___ MATERIAL PROVIDED ___

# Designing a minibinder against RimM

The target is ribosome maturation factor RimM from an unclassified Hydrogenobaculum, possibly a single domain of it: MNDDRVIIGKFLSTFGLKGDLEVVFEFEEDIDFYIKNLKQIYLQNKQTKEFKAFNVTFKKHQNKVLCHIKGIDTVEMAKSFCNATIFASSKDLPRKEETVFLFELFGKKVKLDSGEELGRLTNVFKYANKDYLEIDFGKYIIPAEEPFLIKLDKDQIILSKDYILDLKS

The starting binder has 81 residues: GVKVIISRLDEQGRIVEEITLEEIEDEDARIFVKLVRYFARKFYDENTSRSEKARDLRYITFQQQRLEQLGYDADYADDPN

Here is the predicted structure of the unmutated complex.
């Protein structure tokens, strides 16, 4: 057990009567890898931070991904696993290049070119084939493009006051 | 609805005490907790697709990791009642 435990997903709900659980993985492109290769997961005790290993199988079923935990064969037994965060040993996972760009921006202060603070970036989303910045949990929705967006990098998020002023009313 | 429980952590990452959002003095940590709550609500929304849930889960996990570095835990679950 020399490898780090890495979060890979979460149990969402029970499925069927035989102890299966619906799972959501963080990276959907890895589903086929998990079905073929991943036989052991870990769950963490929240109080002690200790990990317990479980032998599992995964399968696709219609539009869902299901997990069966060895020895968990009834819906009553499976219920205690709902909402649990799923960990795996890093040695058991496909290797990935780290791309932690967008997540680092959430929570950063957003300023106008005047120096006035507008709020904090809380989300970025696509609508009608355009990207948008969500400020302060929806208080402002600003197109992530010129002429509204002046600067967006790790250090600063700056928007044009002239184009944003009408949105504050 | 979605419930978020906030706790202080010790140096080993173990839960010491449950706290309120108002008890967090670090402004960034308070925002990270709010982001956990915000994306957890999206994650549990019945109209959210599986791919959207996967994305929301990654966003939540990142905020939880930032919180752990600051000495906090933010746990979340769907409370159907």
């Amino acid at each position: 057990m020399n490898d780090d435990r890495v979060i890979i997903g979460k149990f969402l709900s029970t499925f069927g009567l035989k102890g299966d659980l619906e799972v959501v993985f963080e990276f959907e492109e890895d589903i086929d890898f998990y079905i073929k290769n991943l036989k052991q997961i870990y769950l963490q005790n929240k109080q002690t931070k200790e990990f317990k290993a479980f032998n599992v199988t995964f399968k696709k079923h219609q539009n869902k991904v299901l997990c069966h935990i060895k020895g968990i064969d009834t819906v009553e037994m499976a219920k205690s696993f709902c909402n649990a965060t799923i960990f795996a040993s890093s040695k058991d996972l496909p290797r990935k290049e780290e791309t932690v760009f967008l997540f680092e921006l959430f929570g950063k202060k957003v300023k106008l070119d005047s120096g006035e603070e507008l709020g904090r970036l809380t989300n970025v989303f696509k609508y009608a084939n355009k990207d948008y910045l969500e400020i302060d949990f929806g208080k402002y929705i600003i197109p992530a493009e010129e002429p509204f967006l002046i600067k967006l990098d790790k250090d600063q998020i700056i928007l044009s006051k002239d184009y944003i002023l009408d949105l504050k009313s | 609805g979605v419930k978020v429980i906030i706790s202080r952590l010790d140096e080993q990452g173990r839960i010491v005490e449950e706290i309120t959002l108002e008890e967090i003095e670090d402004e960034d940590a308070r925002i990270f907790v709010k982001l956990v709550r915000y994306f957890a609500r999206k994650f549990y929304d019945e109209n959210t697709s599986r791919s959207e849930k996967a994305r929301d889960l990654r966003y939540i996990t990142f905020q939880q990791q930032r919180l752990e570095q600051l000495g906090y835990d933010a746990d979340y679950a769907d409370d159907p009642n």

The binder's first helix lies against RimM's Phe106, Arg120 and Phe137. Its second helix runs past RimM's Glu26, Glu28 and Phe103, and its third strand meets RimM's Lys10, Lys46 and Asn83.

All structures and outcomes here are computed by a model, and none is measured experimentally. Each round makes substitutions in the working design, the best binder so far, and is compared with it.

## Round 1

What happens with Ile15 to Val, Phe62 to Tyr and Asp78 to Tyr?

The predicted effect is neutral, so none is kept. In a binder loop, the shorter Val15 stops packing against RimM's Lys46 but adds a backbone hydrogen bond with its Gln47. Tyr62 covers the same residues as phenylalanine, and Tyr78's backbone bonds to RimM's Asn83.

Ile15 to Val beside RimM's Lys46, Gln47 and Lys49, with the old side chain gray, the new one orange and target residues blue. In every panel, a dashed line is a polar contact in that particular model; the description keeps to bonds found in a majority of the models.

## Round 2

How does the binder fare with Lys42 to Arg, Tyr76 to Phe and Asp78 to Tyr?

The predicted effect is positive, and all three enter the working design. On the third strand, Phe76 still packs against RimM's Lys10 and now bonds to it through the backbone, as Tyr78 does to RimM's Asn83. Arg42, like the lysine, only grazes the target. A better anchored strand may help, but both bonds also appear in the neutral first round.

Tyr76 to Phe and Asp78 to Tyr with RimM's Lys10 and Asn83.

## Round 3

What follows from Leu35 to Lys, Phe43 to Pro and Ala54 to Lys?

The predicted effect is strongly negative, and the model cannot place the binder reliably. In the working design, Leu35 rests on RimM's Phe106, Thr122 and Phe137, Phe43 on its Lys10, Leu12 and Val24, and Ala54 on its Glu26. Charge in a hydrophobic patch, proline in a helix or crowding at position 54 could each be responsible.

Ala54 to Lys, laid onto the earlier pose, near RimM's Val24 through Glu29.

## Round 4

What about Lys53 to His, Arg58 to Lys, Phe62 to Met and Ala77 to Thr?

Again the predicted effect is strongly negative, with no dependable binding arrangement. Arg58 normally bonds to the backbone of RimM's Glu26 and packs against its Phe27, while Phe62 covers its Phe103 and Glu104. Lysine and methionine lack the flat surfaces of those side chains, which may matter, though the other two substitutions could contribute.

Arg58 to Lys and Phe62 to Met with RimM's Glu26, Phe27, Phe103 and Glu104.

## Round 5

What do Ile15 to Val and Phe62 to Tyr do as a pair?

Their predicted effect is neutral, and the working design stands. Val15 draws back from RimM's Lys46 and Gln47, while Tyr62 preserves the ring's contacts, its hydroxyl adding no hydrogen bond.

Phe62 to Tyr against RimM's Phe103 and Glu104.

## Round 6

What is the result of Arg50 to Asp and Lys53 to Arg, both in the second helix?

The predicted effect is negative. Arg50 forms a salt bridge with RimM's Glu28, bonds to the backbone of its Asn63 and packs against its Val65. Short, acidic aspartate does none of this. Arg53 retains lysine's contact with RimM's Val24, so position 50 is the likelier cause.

___
___ MATERIAL PROVIDED ___

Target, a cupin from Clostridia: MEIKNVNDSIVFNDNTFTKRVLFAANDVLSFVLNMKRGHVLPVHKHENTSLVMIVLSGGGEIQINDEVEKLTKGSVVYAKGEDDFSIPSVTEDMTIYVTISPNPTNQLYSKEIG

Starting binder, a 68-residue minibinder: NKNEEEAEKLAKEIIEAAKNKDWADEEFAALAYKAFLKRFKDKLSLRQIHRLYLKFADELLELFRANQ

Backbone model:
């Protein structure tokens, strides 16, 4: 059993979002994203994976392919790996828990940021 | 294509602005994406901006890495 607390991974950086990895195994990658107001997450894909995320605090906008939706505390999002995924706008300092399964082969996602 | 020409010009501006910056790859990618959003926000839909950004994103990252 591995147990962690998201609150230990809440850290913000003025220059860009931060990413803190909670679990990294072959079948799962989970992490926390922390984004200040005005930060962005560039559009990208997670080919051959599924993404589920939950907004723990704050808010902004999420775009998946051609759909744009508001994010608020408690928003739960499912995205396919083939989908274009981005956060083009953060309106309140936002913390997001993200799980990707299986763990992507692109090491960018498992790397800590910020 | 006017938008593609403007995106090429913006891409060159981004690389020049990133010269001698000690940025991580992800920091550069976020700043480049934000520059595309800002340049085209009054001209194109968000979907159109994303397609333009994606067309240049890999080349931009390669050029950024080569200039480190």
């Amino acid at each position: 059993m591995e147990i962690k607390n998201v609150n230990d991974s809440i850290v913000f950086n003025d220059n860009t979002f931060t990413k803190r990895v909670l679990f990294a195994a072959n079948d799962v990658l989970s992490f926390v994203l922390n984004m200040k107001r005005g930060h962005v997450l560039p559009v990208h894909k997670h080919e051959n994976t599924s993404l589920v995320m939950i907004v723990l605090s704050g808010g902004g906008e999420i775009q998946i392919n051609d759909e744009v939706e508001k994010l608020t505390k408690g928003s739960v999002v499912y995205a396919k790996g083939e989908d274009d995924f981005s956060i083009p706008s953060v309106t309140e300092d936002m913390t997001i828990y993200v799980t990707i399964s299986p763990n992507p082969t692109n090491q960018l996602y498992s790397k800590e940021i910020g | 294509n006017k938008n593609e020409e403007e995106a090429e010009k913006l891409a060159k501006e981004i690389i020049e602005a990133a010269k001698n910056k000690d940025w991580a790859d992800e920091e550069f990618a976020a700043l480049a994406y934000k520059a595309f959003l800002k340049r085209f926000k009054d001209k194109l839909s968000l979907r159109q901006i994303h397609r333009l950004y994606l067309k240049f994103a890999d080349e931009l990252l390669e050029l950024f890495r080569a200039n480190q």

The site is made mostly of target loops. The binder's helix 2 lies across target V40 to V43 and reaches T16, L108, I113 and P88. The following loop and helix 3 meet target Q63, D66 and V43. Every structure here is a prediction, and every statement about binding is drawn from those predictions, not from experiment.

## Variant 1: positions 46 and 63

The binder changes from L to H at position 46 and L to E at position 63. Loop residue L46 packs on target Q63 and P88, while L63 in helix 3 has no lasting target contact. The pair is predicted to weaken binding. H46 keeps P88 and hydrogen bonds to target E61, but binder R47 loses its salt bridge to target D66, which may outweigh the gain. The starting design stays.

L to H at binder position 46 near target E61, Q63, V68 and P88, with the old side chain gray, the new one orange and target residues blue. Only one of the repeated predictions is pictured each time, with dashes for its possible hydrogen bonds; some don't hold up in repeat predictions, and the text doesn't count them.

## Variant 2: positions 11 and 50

___
___ MATERIAL PROVIDED ___

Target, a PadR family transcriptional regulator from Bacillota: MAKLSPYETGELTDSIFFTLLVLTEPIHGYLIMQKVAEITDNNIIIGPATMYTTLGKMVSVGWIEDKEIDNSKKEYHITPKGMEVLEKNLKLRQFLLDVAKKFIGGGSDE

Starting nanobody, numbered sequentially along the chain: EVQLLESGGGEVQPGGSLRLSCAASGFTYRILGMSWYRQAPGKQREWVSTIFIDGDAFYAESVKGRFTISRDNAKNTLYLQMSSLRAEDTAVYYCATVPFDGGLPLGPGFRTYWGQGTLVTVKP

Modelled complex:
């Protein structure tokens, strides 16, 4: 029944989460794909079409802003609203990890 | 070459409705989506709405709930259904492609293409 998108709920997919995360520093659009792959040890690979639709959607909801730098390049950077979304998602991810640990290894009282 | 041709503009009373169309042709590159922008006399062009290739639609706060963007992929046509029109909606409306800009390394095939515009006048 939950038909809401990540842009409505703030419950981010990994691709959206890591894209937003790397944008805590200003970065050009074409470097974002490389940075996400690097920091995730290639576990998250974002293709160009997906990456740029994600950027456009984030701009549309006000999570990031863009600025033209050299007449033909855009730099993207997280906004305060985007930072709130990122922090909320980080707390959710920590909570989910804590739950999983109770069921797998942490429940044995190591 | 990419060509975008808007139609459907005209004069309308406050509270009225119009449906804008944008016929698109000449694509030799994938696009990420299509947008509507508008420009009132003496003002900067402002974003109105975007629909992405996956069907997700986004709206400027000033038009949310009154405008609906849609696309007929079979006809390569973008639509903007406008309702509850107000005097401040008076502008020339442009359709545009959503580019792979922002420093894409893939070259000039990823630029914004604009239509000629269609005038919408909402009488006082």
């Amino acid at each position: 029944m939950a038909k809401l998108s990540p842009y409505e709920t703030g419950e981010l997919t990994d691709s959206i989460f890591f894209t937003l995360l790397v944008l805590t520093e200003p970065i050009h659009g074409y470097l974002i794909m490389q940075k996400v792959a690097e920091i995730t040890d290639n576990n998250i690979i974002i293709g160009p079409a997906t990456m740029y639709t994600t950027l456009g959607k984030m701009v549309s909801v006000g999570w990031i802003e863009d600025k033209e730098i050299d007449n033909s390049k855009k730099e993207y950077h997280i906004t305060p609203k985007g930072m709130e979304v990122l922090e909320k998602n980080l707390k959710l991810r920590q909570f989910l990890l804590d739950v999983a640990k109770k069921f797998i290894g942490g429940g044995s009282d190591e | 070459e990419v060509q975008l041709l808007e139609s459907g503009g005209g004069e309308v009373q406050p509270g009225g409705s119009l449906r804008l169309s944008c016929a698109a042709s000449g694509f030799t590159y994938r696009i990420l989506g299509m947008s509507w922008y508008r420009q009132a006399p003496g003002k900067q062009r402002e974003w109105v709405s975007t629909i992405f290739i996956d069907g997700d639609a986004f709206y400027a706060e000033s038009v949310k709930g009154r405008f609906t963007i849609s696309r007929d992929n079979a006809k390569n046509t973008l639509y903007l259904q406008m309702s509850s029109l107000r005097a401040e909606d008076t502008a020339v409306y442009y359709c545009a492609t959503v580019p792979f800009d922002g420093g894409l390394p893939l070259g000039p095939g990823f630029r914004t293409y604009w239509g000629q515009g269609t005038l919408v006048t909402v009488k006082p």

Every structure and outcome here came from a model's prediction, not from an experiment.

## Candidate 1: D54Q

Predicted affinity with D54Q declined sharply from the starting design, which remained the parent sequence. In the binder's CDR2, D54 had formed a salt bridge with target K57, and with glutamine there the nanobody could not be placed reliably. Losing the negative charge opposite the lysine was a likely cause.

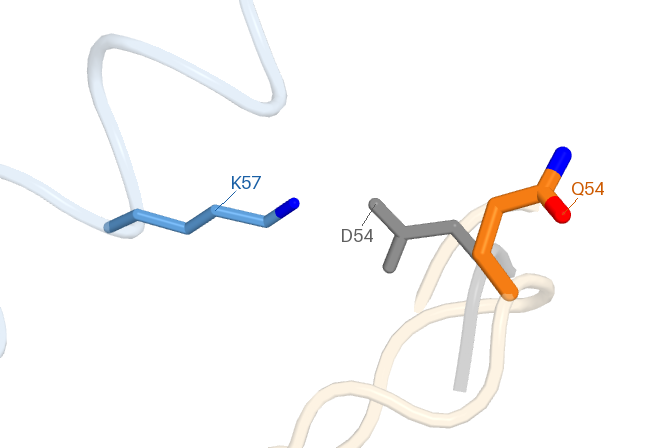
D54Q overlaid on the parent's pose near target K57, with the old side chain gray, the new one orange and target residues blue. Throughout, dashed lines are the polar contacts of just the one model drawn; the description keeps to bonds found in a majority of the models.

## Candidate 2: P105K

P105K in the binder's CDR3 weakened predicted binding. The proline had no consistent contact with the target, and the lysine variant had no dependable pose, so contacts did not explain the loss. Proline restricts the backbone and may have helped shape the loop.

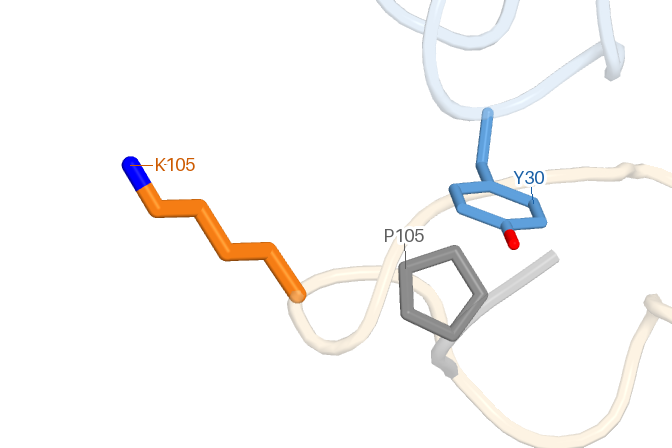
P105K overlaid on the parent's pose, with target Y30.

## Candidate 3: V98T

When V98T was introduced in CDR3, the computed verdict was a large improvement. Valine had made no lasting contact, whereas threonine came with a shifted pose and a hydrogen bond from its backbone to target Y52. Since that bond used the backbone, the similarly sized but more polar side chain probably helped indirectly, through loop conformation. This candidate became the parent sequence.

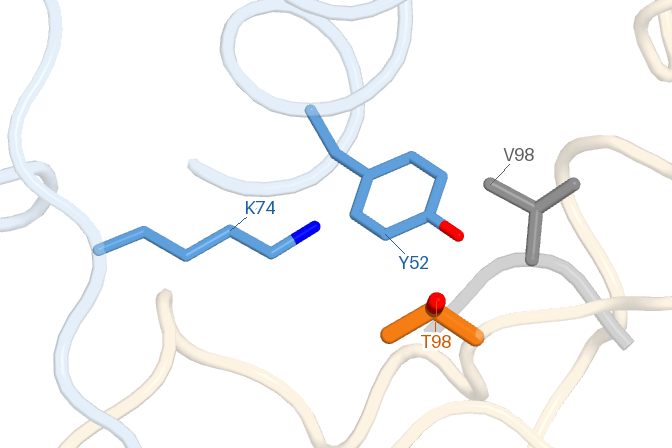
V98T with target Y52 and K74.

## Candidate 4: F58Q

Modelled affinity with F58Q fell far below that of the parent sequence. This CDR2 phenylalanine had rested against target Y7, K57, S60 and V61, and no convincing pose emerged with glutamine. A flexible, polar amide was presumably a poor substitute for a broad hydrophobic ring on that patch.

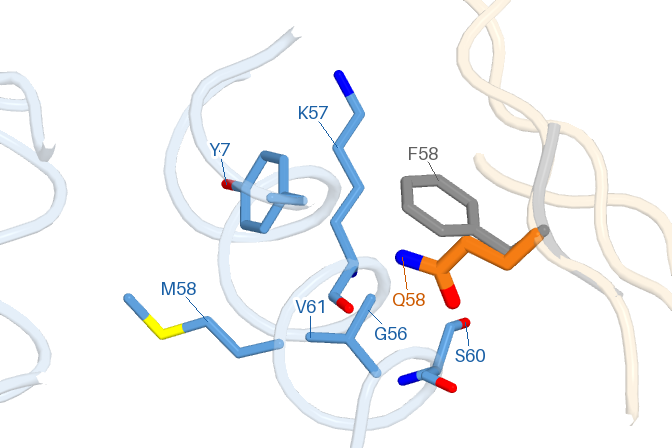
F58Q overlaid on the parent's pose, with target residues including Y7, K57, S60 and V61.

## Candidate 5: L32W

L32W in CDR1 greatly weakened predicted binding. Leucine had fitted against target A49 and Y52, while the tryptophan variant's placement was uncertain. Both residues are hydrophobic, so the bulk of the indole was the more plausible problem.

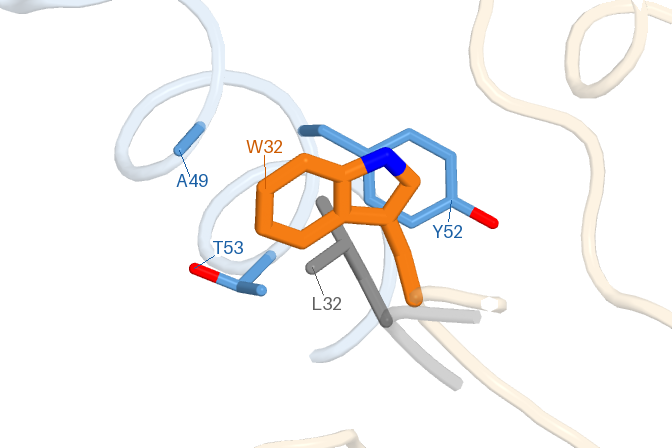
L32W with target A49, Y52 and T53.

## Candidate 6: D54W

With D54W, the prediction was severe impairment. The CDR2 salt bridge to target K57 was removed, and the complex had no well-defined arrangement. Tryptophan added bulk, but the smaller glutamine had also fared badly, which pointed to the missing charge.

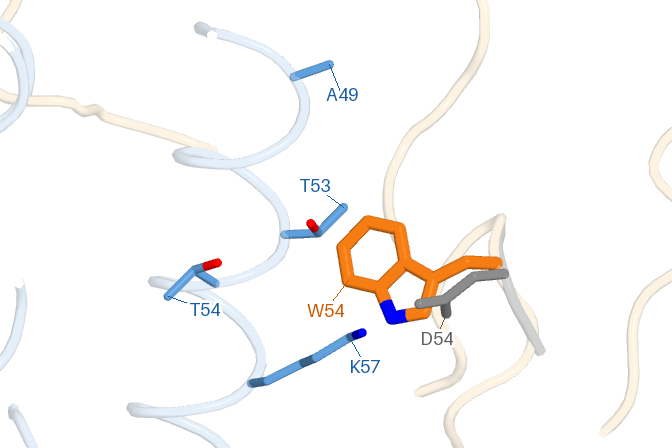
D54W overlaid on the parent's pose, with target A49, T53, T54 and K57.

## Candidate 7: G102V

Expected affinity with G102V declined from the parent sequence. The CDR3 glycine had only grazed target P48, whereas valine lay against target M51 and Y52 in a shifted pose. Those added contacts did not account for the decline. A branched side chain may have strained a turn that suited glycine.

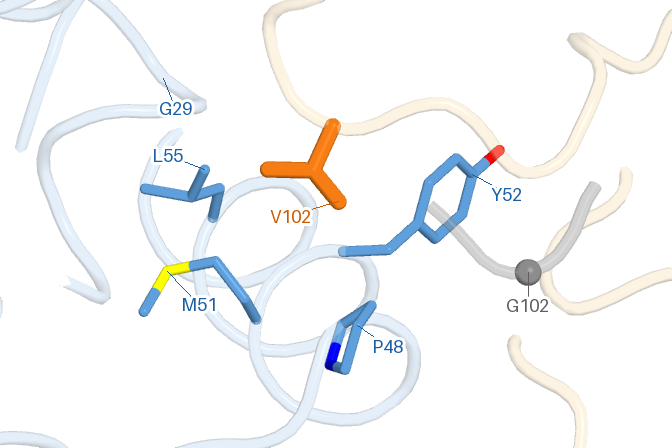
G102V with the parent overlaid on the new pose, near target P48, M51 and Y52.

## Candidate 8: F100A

___

→ TASK DIRECTIONS
The answer is a number alone: how many lines of the data contain the string "whereas"?

→ RESPONSE TO THIS TASK
2